<<<<

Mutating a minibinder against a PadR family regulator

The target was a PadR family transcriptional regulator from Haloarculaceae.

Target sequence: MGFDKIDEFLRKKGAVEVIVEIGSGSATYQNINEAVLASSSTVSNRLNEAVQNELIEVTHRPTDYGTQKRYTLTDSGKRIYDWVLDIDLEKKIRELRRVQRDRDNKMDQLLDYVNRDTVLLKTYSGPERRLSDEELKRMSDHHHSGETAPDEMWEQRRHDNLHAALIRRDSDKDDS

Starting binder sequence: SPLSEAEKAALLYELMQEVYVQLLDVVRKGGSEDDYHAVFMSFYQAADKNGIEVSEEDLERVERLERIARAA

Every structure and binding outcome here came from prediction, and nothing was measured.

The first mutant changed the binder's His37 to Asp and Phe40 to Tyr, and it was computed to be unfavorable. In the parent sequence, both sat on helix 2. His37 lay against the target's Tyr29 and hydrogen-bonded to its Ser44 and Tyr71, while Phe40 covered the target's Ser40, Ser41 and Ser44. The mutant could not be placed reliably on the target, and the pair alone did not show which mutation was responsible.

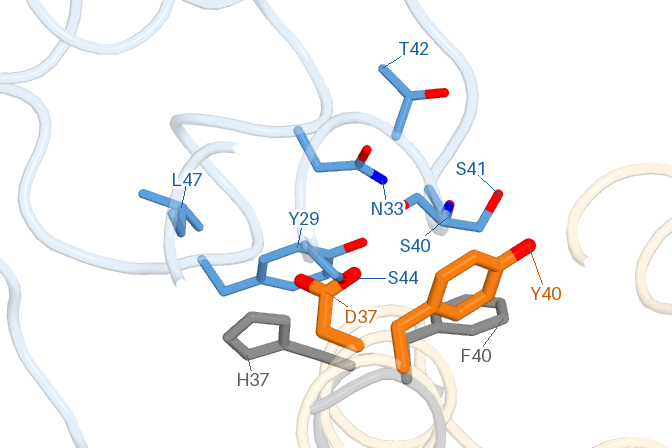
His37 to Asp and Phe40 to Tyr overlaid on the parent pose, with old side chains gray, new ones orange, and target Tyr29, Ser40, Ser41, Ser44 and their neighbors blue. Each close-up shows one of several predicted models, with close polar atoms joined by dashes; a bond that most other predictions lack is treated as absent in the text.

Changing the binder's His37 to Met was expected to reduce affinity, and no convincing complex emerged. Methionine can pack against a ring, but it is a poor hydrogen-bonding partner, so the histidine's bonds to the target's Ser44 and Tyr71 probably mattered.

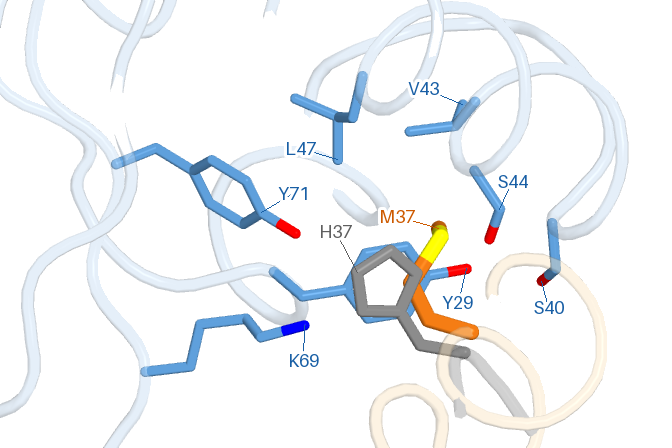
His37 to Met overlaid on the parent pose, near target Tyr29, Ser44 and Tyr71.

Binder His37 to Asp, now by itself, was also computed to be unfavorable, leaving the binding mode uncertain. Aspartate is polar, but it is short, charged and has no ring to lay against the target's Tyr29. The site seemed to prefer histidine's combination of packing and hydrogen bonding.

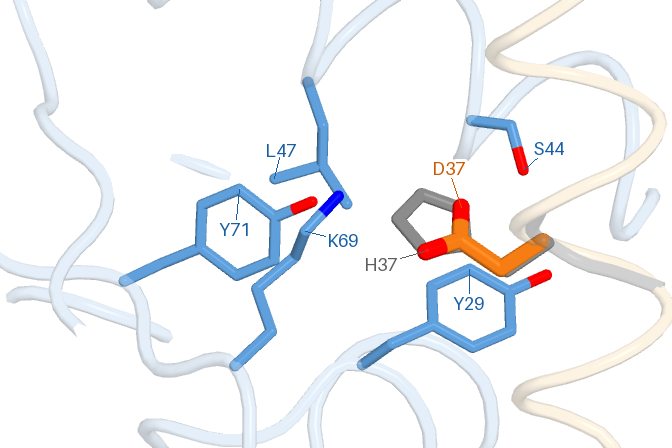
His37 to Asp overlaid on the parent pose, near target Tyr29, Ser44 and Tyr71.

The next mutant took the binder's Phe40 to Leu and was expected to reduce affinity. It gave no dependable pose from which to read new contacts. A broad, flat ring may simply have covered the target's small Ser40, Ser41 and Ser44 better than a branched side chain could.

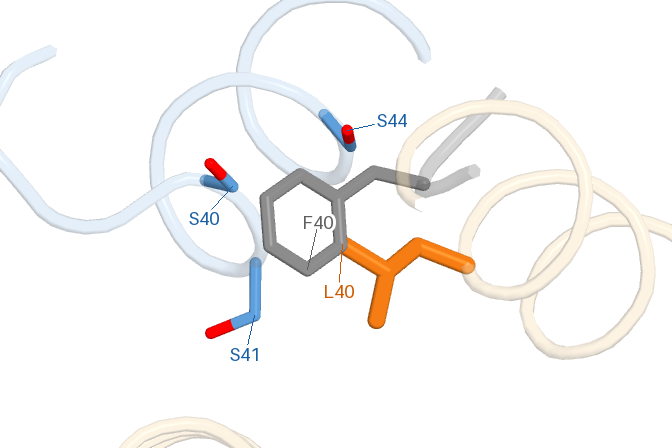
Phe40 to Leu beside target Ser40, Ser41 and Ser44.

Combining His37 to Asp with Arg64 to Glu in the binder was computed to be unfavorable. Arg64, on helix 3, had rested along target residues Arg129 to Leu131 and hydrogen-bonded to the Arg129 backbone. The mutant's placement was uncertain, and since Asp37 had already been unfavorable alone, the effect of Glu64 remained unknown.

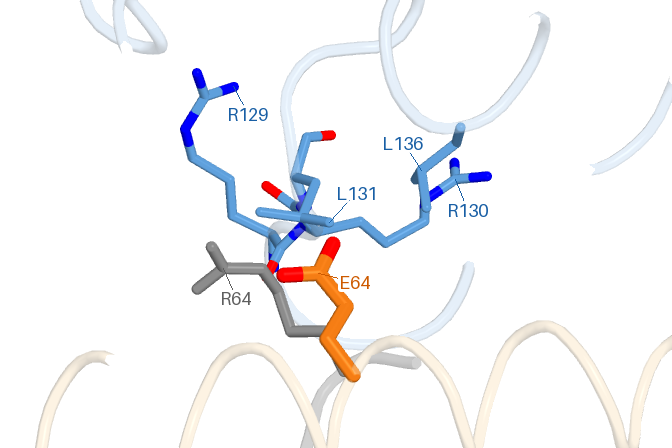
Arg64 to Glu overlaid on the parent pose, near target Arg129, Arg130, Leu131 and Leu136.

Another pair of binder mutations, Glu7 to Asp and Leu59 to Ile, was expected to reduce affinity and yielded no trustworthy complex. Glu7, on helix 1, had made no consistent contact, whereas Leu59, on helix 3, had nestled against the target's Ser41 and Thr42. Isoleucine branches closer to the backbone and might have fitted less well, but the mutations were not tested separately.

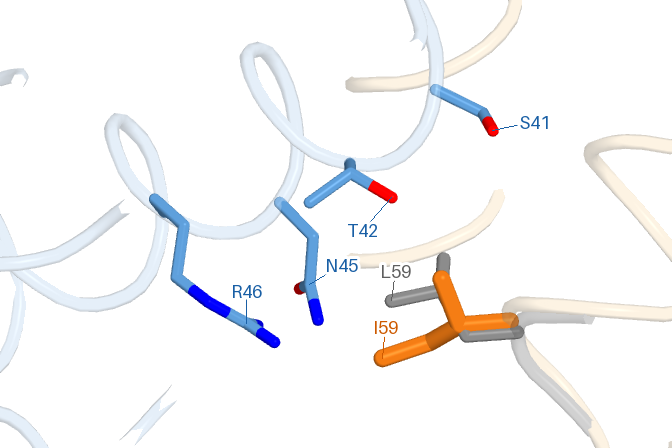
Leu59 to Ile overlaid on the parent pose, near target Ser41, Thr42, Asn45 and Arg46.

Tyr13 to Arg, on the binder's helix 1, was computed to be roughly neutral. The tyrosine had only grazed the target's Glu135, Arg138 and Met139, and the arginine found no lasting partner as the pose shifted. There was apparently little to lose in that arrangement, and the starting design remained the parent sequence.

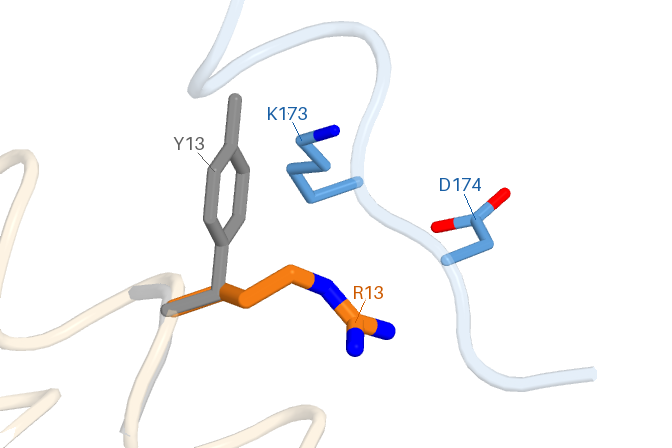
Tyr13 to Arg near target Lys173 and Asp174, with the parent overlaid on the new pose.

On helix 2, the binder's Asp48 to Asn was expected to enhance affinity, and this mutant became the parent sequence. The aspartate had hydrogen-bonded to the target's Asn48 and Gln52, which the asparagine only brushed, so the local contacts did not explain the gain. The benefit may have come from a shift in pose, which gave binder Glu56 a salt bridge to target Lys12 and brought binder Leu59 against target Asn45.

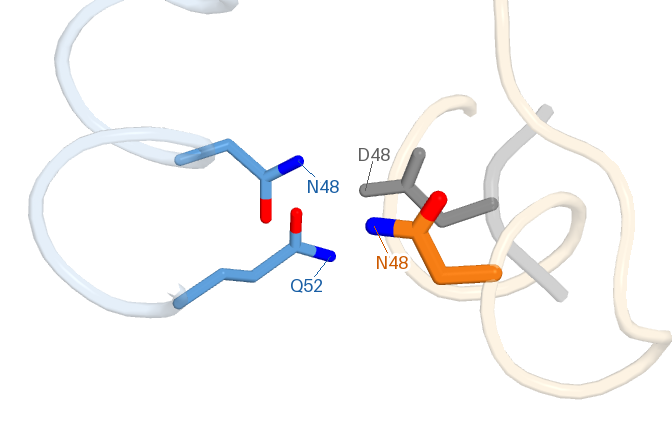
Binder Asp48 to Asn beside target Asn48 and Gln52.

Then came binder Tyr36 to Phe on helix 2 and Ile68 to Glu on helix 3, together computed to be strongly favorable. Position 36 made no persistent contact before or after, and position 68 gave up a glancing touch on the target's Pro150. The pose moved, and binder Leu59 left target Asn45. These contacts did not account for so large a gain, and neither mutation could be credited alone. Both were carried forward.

>>>>

Count the lines of the entries above in which the string "hydrogen" appears. Supply the number only.

Exercise result
5